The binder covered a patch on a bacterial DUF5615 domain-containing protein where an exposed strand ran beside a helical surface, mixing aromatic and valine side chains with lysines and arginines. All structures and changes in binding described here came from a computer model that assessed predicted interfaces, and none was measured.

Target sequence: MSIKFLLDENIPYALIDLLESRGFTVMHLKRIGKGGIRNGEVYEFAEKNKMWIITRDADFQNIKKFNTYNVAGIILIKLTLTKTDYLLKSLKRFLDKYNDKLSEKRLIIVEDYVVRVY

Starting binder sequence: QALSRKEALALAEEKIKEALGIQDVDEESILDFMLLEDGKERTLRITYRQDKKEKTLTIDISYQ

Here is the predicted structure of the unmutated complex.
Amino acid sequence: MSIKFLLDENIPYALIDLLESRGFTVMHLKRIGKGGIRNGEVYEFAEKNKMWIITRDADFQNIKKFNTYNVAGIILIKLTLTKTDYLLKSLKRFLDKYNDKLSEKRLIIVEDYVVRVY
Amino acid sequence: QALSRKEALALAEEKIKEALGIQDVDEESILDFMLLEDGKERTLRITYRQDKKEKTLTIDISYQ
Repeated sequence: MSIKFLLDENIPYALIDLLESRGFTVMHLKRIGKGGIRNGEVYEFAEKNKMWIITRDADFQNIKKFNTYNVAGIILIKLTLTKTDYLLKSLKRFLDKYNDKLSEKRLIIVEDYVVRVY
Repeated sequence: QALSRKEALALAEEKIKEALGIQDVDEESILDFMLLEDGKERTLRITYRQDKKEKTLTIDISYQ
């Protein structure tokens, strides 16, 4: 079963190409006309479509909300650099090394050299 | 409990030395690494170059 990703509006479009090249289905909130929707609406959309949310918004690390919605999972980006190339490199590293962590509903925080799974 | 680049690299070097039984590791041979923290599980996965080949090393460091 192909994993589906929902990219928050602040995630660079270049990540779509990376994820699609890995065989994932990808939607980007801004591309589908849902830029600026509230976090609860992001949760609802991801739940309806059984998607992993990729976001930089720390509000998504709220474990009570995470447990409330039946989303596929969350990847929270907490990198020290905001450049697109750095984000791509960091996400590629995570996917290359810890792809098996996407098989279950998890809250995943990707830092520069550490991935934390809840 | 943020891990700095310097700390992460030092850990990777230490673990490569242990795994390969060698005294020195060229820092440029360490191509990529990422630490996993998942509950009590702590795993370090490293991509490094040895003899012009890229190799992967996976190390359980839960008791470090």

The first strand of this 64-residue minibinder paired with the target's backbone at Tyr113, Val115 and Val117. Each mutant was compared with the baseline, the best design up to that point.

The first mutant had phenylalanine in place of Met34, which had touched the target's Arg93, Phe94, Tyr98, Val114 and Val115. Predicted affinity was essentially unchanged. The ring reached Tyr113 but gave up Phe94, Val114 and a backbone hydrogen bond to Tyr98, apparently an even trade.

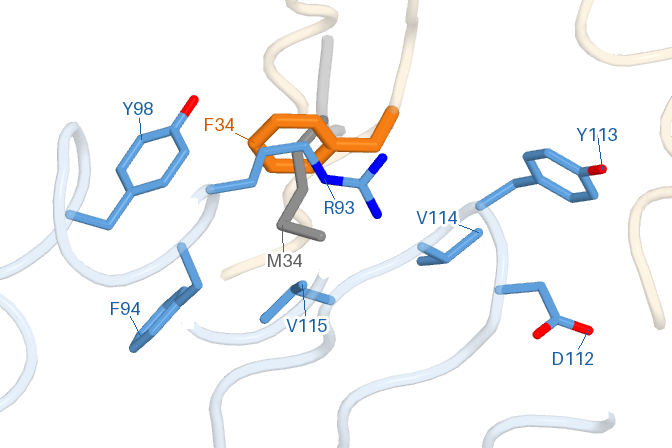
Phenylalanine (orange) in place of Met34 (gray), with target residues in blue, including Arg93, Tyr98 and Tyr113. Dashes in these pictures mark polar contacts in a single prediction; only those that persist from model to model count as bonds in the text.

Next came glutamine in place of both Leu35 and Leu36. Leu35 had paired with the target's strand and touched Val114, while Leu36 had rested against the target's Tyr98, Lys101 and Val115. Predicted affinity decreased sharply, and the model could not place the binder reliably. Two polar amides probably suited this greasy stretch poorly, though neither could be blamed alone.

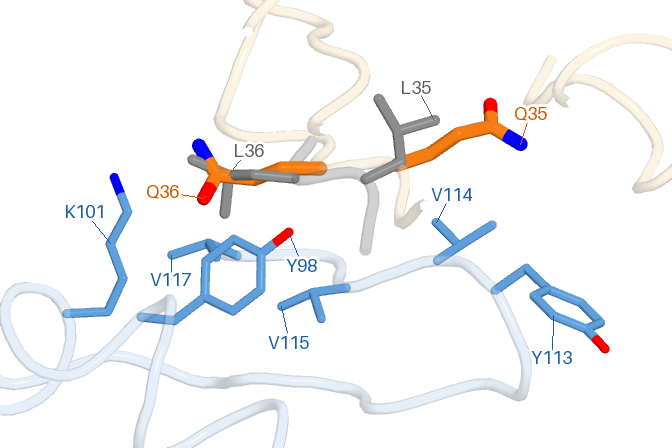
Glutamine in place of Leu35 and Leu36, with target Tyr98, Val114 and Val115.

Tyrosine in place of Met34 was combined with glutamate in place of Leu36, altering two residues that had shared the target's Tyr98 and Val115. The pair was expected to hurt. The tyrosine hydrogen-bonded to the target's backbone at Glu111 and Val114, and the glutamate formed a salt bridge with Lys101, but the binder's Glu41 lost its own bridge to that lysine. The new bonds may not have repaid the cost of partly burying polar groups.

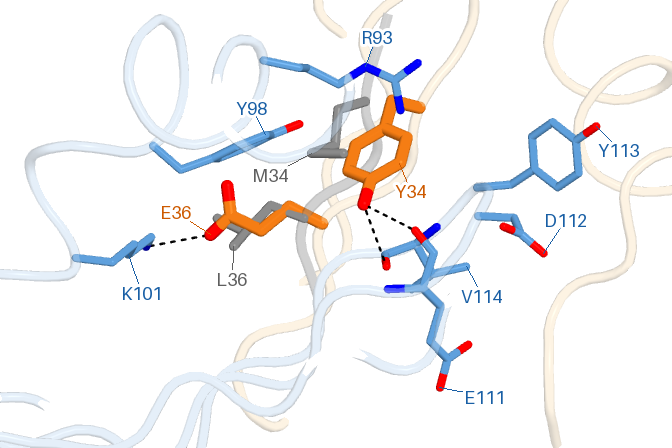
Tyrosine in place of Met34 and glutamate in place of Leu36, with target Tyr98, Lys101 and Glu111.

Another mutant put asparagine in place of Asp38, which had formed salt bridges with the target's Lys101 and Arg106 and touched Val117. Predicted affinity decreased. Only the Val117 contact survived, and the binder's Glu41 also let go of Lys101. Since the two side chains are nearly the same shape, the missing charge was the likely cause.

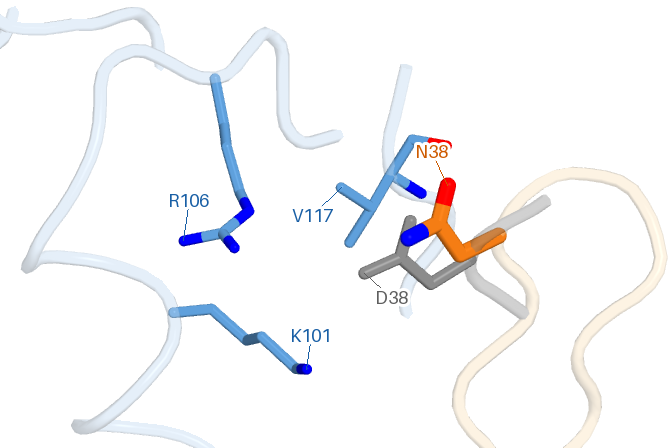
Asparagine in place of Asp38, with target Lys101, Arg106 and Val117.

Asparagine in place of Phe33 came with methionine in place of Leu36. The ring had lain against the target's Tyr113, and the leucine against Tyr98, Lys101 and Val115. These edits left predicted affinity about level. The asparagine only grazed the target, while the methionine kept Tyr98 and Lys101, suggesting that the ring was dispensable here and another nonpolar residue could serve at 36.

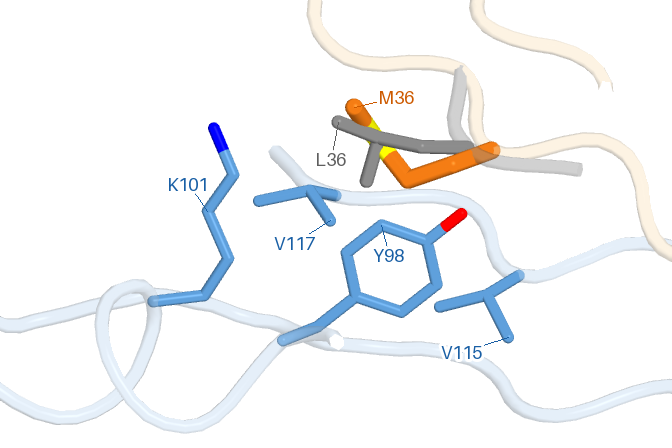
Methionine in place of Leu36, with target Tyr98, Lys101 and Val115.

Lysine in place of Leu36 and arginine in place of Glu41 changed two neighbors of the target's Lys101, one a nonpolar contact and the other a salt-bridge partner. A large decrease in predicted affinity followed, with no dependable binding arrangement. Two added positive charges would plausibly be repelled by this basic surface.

################

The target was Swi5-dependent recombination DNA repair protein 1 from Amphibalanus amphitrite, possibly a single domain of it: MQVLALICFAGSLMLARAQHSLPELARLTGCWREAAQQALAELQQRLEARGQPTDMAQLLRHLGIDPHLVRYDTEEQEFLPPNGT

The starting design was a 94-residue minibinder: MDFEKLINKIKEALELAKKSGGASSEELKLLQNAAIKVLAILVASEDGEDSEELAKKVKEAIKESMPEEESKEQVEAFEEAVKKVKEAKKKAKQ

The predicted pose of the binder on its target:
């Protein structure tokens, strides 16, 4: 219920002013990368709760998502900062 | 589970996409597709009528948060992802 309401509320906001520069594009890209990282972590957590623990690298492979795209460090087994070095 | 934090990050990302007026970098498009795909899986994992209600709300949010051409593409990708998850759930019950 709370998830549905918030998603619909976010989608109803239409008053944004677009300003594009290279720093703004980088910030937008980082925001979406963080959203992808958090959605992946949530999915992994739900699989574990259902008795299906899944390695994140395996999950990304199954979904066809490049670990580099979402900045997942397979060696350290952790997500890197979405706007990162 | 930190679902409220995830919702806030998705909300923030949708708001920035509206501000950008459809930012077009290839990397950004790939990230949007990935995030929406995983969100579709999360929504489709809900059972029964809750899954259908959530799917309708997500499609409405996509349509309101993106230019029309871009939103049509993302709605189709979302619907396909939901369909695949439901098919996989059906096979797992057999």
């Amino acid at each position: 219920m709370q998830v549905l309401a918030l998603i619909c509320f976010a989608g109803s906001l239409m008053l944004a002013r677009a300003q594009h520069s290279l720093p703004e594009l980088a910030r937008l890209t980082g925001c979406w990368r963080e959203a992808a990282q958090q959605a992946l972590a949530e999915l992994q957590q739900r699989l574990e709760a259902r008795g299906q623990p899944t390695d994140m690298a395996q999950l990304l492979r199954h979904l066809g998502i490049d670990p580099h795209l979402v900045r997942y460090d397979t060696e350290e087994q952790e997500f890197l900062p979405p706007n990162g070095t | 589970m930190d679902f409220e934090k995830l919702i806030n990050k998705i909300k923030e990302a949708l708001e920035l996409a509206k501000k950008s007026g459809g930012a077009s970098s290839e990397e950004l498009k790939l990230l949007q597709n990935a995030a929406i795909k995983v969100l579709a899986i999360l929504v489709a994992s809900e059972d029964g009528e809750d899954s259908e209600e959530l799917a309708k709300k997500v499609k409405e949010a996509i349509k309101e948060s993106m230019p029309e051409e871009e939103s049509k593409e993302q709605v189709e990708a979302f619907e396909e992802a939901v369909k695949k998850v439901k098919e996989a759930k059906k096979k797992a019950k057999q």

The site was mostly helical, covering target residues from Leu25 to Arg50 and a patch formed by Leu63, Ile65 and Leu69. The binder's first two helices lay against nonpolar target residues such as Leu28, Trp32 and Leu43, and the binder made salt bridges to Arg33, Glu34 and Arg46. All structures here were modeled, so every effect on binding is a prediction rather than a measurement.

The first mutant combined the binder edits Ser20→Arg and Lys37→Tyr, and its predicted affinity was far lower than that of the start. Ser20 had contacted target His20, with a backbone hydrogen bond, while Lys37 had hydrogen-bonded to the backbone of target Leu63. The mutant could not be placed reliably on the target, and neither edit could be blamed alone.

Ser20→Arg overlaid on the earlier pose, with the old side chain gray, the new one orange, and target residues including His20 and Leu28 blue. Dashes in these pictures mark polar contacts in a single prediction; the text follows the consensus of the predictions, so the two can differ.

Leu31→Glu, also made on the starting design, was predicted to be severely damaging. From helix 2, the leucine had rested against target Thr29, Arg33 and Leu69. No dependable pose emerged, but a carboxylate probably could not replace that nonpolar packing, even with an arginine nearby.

################

Tally the lines of the listing above that contain the word "strand" and state the result as a bare number.

▸ **Task response**:
3